## DATASET EXCERPTS
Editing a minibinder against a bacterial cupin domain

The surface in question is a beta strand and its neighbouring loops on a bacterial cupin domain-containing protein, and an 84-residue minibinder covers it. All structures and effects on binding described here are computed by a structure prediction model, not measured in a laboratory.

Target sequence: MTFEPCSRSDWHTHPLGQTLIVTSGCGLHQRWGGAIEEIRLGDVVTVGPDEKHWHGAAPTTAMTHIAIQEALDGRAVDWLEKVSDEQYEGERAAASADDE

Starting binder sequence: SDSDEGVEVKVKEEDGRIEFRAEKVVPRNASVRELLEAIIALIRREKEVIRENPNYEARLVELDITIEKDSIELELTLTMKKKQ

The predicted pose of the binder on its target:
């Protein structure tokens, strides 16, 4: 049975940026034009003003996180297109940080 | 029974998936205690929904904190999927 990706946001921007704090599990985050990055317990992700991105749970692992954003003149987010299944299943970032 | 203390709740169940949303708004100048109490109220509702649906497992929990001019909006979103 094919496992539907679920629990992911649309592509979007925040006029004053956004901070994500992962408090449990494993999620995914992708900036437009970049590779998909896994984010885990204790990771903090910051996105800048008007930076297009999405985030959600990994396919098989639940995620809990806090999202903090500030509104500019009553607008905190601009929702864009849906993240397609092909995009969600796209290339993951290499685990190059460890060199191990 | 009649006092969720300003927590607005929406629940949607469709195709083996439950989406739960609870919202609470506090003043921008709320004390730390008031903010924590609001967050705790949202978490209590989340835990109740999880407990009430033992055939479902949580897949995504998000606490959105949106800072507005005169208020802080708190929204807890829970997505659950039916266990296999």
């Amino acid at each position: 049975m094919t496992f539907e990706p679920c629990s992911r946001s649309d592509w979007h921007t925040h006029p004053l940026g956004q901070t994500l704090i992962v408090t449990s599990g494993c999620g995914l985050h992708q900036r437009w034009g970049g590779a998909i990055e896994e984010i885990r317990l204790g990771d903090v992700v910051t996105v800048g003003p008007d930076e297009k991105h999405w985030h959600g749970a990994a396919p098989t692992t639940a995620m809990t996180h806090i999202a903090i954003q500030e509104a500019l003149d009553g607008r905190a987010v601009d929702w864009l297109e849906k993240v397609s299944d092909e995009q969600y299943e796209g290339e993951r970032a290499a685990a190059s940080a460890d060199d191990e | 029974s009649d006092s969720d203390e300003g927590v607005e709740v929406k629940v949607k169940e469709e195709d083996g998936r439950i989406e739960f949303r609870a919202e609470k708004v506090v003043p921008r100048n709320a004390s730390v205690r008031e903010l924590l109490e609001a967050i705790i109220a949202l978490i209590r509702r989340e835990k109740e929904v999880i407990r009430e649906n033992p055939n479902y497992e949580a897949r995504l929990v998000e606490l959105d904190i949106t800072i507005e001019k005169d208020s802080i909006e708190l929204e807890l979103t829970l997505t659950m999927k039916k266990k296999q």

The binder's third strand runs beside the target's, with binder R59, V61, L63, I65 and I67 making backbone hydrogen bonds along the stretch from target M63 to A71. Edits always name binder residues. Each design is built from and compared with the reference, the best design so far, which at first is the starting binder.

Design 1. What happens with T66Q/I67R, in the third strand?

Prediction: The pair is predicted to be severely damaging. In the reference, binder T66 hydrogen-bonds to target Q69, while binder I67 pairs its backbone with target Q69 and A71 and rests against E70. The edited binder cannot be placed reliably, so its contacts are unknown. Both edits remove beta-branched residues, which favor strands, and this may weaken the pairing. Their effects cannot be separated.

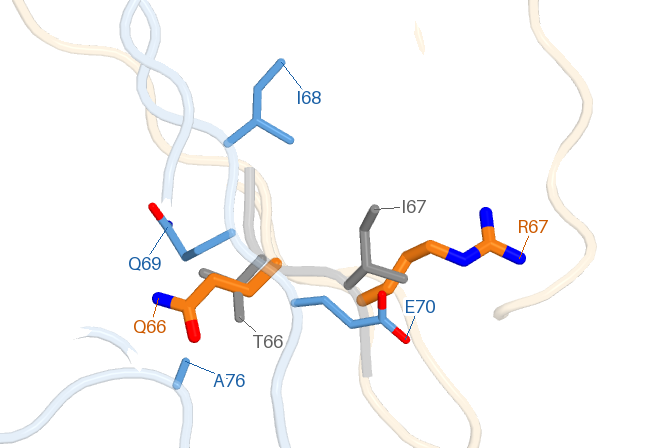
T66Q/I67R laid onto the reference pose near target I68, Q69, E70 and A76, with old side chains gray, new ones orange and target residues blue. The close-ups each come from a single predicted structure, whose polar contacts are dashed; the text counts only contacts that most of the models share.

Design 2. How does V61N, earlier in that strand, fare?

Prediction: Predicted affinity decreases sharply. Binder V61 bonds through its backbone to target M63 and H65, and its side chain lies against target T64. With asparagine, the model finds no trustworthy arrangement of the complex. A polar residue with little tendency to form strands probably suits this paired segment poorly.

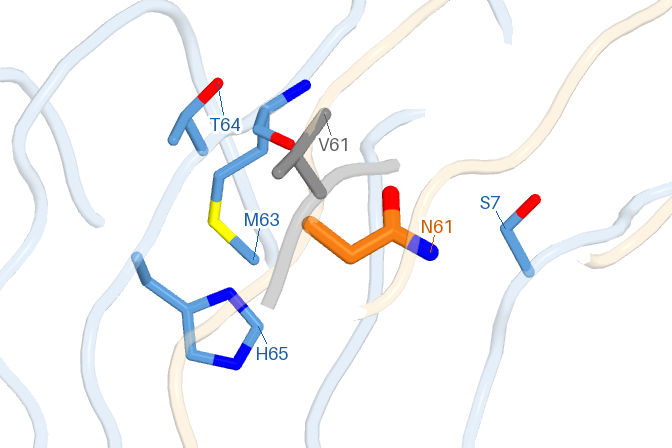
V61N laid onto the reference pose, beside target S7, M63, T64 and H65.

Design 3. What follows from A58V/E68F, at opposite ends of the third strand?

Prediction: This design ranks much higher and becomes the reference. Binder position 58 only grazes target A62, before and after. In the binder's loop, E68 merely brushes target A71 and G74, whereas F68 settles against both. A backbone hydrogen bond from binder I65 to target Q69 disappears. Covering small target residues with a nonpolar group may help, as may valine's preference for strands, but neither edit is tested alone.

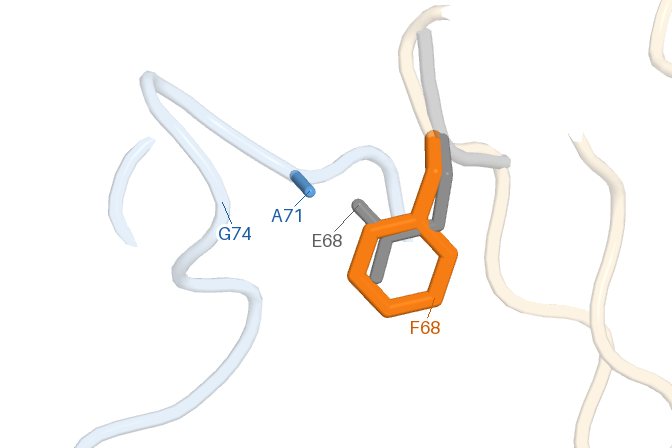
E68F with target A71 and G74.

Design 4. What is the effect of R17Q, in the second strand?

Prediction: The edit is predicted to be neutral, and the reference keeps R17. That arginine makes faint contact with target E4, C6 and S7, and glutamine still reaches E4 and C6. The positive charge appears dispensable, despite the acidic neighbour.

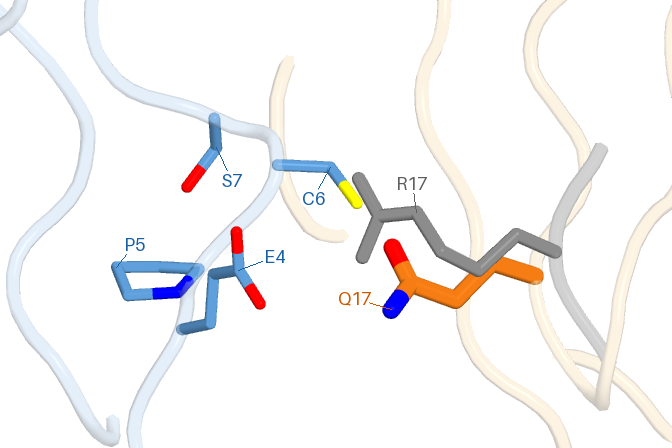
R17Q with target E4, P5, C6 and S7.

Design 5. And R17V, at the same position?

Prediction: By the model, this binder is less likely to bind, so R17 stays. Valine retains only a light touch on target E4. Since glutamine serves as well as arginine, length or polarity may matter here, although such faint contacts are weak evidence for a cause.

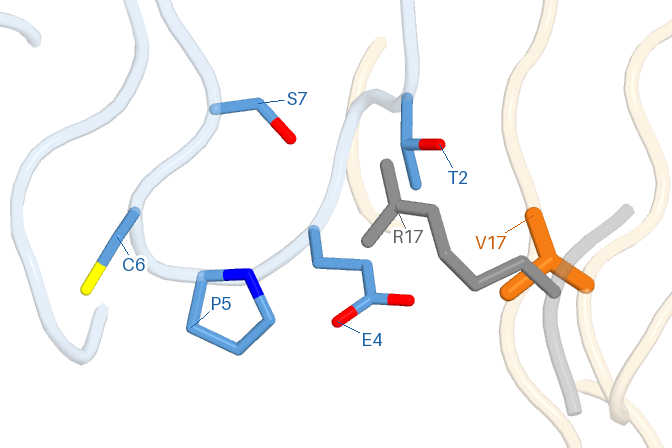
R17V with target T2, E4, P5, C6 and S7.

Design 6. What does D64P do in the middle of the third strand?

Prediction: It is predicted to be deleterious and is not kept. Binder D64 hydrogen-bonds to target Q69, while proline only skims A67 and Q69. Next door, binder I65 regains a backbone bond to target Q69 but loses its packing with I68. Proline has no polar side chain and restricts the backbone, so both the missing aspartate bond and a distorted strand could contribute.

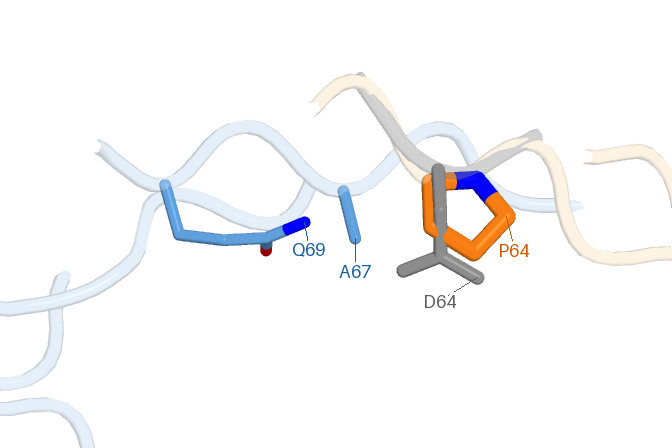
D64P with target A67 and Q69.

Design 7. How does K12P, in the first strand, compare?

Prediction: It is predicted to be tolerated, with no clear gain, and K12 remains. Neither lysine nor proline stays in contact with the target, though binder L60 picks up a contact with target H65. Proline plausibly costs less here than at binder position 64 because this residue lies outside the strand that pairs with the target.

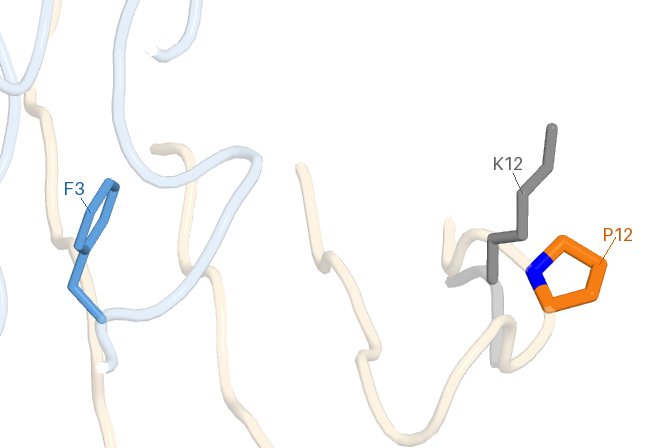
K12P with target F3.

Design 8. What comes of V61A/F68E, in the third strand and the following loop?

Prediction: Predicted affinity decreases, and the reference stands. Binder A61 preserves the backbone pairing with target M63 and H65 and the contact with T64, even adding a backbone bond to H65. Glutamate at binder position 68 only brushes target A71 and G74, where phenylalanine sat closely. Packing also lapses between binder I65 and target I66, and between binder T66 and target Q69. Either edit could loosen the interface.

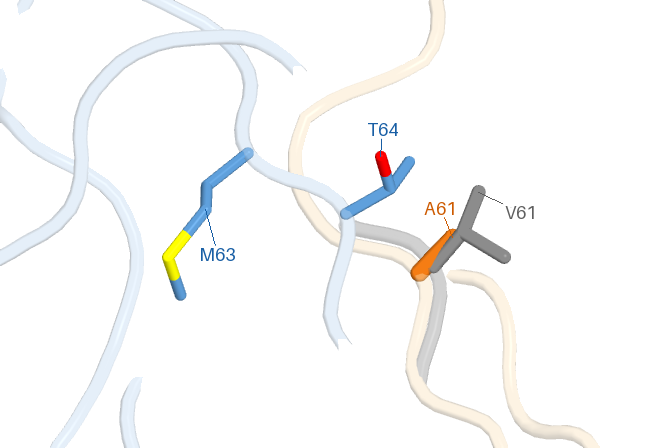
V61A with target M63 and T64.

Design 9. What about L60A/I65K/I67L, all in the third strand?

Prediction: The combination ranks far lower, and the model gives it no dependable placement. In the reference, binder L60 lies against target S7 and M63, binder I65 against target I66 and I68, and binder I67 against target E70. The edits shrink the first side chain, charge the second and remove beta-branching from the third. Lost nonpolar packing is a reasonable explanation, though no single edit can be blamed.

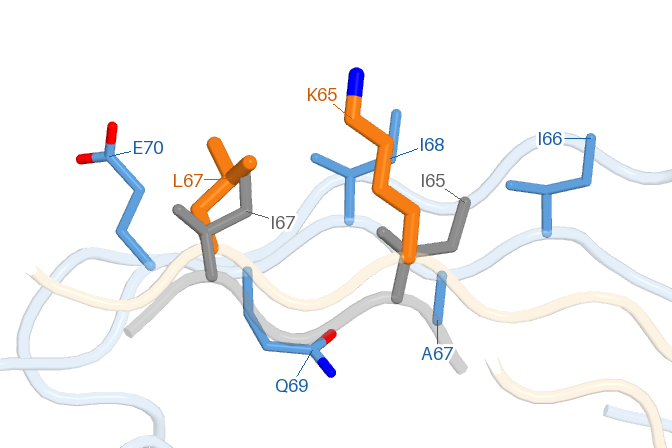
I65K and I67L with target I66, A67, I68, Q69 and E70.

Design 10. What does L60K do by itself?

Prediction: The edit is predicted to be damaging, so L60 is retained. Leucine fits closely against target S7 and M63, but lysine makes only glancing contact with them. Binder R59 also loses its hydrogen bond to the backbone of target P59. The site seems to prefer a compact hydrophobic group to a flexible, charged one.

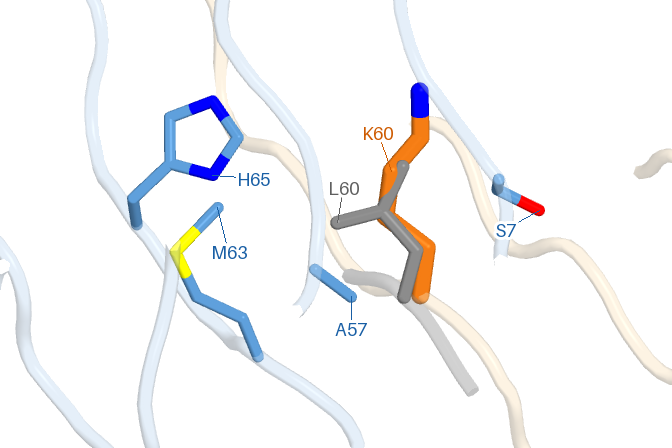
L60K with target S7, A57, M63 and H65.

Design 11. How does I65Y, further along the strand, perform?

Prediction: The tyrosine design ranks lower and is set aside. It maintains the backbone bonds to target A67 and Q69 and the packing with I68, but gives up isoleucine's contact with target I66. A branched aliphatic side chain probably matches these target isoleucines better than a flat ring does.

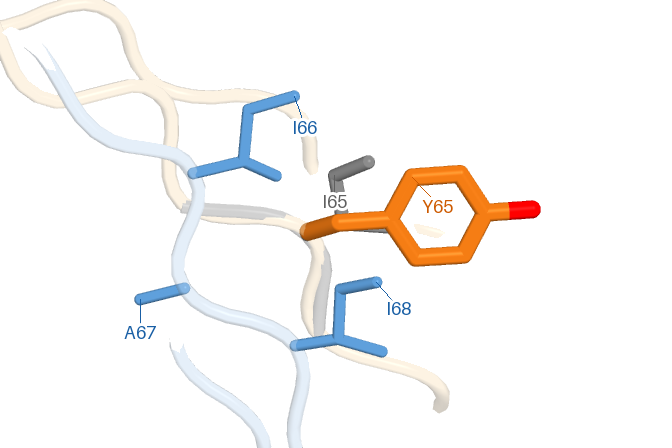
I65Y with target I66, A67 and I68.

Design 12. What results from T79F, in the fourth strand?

## TASK REQUIREMENTS
Excluding any pictures, print exactly the lines of the listing above from the line with "T66Q/I67R laid onto" to the line with "Design 6. What", both ends included.

## EXERCISE OUTPUT
T66Q/I67R laid onto the reference pose near target I68, Q69, E70 and A76, with old side chains gray, new ones orange and target residues blue. The close-ups each come from a single predicted structure, whose polar contacts are dashed; the text counts only contacts that most of the models share.

Design 2. How does V61N, earlier in that strand, fare?

Prediction: Predicted affinity decreases sharply. Binder V61 bonds through its backbone to target M63 and H65, and its side chain lies against target T64. With asparagine, the model finds no trustworthy arrangement of the complex. A polar residue with little tendency to form strands probably suits this paired segment poorly.

V61N laid onto the reference pose, beside target S7, M63, T64 and H65.

Design 3. What follows from A58V/E68F, at opposite ends of the third strand?

Prediction: This design ranks much higher and becomes the reference. Binder position 58 only grazes target A62, before and after. In the binder's loop, E68 merely brushes target A71 and G74, whereas F68 settles against both. A backbone hydrogen bond from binder I65 to target Q69 disappears. Covering small target residues with a nonpolar group may help, as may valine's preference for strands, but neither edit is tested alone.

E68F with target A71 and G74.

Design 4. What is the effect of R17Q, in the second strand?

Prediction: The edit is predicted to be neutral, and the reference keeps R17. That arginine makes faint contact with target E4, C6 and S7, and glutamine still reaches E4 and C6. The positive charge appears dispensable, despite the acidic neighbour.

R17Q with target E4, P5, C6 and S7.

Design 5. And R17V, at the same position?

Prediction: By the model, this binder is less likely to bind, so R17 stays. Valine retains only a light touch on target E4. Since glutamine serves as well as arginine, length or polarity may matter here, although such faint contacts are weak evidence for a cause.

R17V with target T2, E4, P5, C6 and S7.

Design 6. What does D64P do in the middle of the third strand?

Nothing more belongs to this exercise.